Mais malgré ces défauts, peut-on voir pour autant les mécanismes de compensation carbone comme de simples droits à polluer ?  Evidemment non, car les entreprises atteignant leur neutralité carbone via la compensation sans améliorer leur propre niveau d’émissions vont faire face à de graves problèmes de rentabilité et de droit à exercer dans un contexte de dérèglement climatique bien plus marqué qu’à la fin des années 90. 
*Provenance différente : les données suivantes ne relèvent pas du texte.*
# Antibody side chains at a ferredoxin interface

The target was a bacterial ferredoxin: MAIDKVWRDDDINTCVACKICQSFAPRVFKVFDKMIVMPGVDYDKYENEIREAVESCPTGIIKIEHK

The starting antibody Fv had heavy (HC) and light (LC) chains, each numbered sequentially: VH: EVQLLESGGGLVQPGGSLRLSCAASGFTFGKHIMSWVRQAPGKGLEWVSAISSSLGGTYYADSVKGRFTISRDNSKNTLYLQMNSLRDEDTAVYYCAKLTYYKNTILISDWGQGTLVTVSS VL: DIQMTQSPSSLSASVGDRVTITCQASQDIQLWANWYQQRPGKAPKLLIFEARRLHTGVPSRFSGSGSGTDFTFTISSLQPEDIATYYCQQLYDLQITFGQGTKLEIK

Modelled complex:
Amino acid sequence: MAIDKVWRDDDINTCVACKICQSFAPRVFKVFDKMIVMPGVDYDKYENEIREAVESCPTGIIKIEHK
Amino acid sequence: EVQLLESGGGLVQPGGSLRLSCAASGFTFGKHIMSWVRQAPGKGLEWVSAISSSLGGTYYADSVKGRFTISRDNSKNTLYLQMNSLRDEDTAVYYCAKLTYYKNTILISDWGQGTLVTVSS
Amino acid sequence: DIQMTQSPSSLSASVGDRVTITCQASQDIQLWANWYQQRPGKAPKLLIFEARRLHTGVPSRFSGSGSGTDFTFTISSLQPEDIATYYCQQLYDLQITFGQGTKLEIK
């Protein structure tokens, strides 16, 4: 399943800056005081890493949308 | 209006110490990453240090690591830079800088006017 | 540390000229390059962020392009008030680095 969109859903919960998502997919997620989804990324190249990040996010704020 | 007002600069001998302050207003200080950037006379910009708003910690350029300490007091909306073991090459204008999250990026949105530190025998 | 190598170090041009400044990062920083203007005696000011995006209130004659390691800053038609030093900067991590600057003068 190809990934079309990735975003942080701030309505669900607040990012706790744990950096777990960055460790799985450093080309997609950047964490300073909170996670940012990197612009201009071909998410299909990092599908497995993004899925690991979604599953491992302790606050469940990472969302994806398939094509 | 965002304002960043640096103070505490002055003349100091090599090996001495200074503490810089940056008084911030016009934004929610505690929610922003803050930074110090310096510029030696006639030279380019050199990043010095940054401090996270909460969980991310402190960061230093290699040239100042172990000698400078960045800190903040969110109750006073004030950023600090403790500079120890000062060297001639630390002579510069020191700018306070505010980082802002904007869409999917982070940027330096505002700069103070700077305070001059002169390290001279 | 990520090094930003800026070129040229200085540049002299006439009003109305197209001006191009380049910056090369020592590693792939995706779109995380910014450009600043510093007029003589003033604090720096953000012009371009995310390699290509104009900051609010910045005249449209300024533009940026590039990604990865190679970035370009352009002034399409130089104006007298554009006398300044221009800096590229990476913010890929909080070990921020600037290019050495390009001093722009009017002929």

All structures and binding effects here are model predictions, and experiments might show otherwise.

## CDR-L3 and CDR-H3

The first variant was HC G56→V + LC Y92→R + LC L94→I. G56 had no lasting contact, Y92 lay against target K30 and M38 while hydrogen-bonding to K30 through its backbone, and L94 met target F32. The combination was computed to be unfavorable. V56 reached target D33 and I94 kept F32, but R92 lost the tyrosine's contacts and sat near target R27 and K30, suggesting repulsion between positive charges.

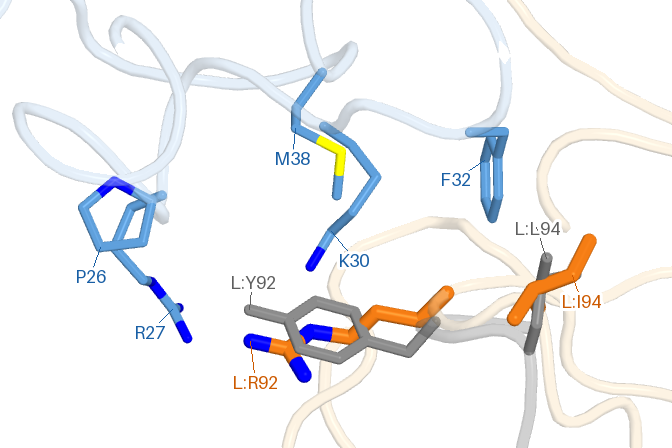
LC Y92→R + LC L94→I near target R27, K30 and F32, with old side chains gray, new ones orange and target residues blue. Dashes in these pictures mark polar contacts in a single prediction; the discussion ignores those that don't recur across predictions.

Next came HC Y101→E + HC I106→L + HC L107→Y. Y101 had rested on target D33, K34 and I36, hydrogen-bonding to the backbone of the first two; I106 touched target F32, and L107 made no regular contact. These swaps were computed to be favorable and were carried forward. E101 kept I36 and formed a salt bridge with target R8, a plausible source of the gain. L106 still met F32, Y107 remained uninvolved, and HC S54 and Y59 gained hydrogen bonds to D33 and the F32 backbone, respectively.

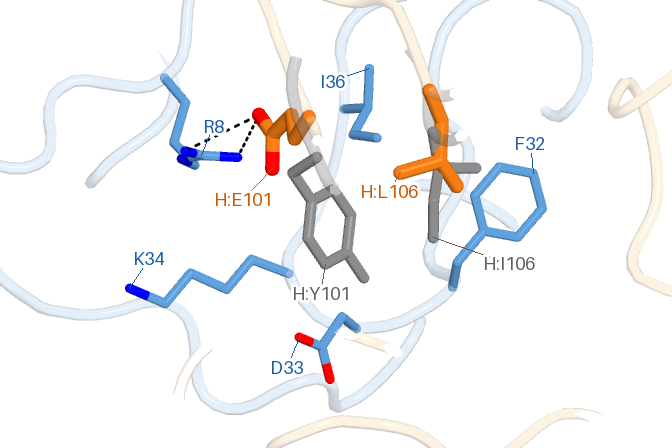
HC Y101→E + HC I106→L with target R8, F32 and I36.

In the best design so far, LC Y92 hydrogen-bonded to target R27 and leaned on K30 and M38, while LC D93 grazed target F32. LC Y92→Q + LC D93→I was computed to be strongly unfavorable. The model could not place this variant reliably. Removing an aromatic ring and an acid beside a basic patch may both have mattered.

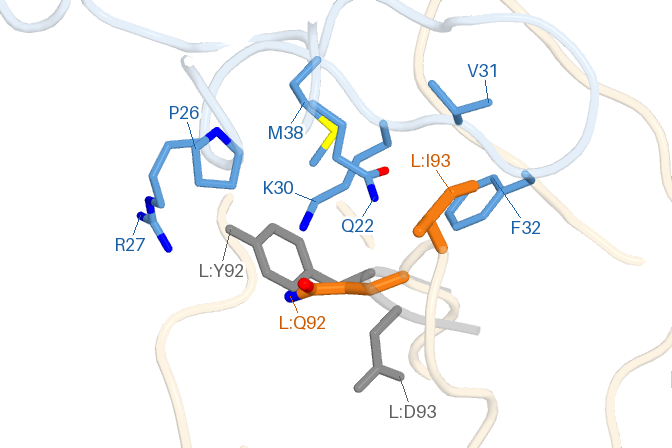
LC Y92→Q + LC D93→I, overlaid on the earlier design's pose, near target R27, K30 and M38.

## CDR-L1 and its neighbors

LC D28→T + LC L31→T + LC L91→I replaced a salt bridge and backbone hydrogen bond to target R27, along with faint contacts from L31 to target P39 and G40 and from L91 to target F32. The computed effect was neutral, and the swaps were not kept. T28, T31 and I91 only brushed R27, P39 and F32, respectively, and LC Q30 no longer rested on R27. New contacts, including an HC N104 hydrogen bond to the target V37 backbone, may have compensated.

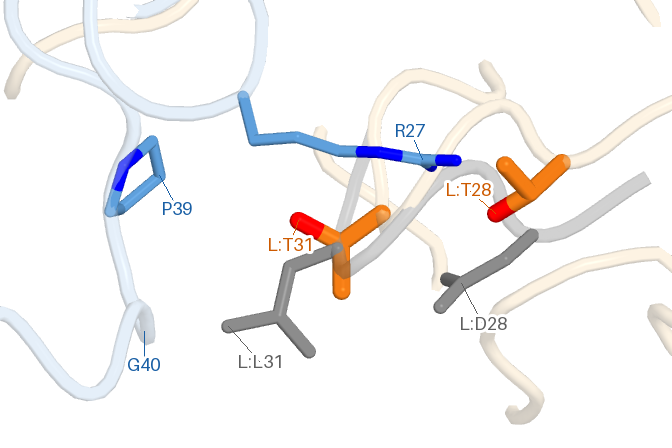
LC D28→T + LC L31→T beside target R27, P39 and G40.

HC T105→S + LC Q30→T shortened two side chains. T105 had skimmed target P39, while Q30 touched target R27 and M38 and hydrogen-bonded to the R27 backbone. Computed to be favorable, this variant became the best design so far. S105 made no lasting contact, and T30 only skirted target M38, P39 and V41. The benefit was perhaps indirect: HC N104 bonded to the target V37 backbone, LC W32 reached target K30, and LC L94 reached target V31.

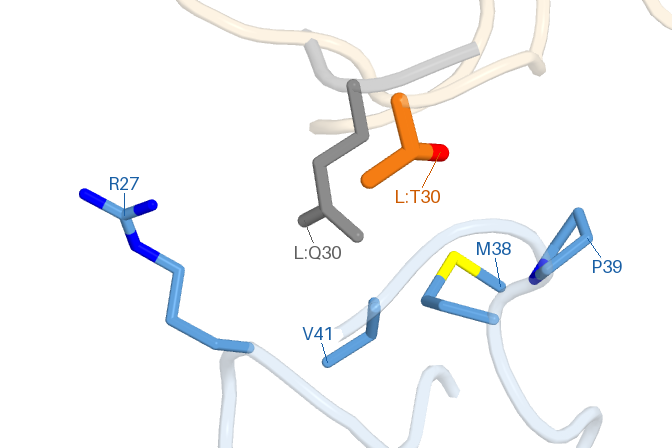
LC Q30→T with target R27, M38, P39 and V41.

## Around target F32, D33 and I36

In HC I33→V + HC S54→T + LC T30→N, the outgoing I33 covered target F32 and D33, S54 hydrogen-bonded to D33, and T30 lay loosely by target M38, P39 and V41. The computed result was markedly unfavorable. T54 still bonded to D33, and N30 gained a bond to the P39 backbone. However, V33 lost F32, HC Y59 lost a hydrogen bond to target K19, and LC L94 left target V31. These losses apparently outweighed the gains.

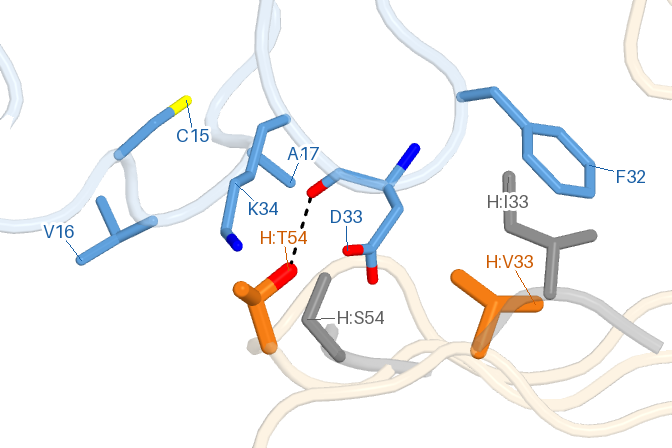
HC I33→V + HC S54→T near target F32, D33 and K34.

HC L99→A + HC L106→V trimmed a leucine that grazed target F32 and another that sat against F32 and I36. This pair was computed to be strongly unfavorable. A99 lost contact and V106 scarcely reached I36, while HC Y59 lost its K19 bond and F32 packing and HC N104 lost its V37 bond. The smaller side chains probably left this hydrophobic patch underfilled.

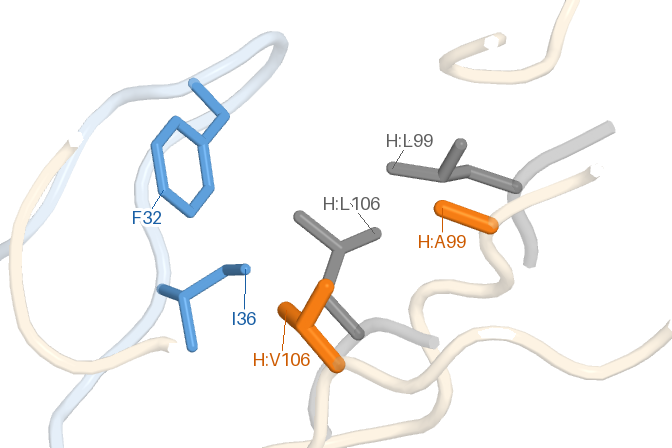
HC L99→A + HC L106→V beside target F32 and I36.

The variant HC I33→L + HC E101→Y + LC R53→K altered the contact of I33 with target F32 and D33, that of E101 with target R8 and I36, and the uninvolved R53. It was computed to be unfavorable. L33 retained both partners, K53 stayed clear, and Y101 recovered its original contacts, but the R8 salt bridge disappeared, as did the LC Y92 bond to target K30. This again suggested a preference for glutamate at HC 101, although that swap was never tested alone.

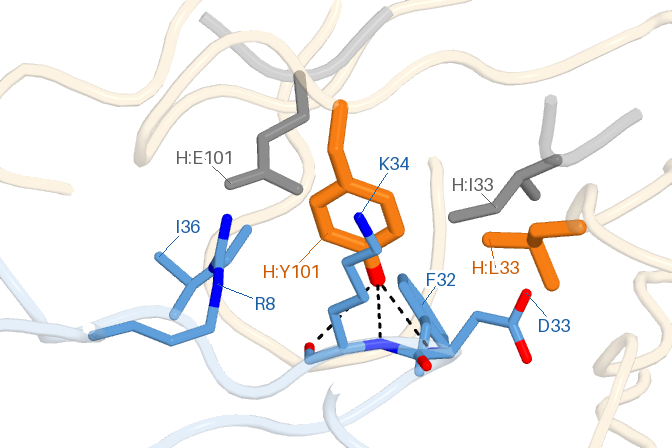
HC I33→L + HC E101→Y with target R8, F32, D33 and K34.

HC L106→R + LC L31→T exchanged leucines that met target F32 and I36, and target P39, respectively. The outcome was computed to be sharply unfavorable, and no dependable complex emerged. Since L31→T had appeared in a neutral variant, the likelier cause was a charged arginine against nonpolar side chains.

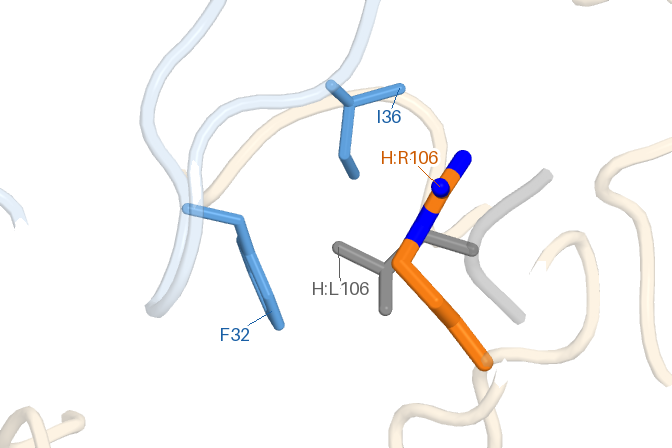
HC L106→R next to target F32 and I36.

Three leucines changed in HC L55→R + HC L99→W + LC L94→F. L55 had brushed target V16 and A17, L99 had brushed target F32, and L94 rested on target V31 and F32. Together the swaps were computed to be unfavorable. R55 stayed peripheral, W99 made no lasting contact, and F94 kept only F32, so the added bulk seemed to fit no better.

Le droit à polluer n'existe plus car c'est l'ensemble de l'activité d'une entreprise qui est exposé au dérèglement climatique

Selon Metigate, le vrai sujet pour les entreprises, ce n’est pas d’équilibrer leurs émissions de carbone via la compensation, mais de développer leur résilience par rapport au dérèglement climatique. Et la compensation de leurs émissions de CO2 n’est qu’un petit aspect de l’immense tâche qui les attend. Planter des arbres ne résoudra pas leurs problèmes fondamentaux. 

Le véritable enjeu pour une entreprise, c’est de maintenir sa rentabilité et son droit à exercer dans un contexte de dérèglement climatique. Au-delà d’un bilan carbone amélioré via de la compensation, l’exposition de ses coûts et de son chiffre d’affaires à un climat 2030 ou 2050, tout comme l’accord implicite des parties prenantes (population, actionnaires, clients, etc.) pour continuer à réaliser son activité sont les véritables difficultés à surmonter.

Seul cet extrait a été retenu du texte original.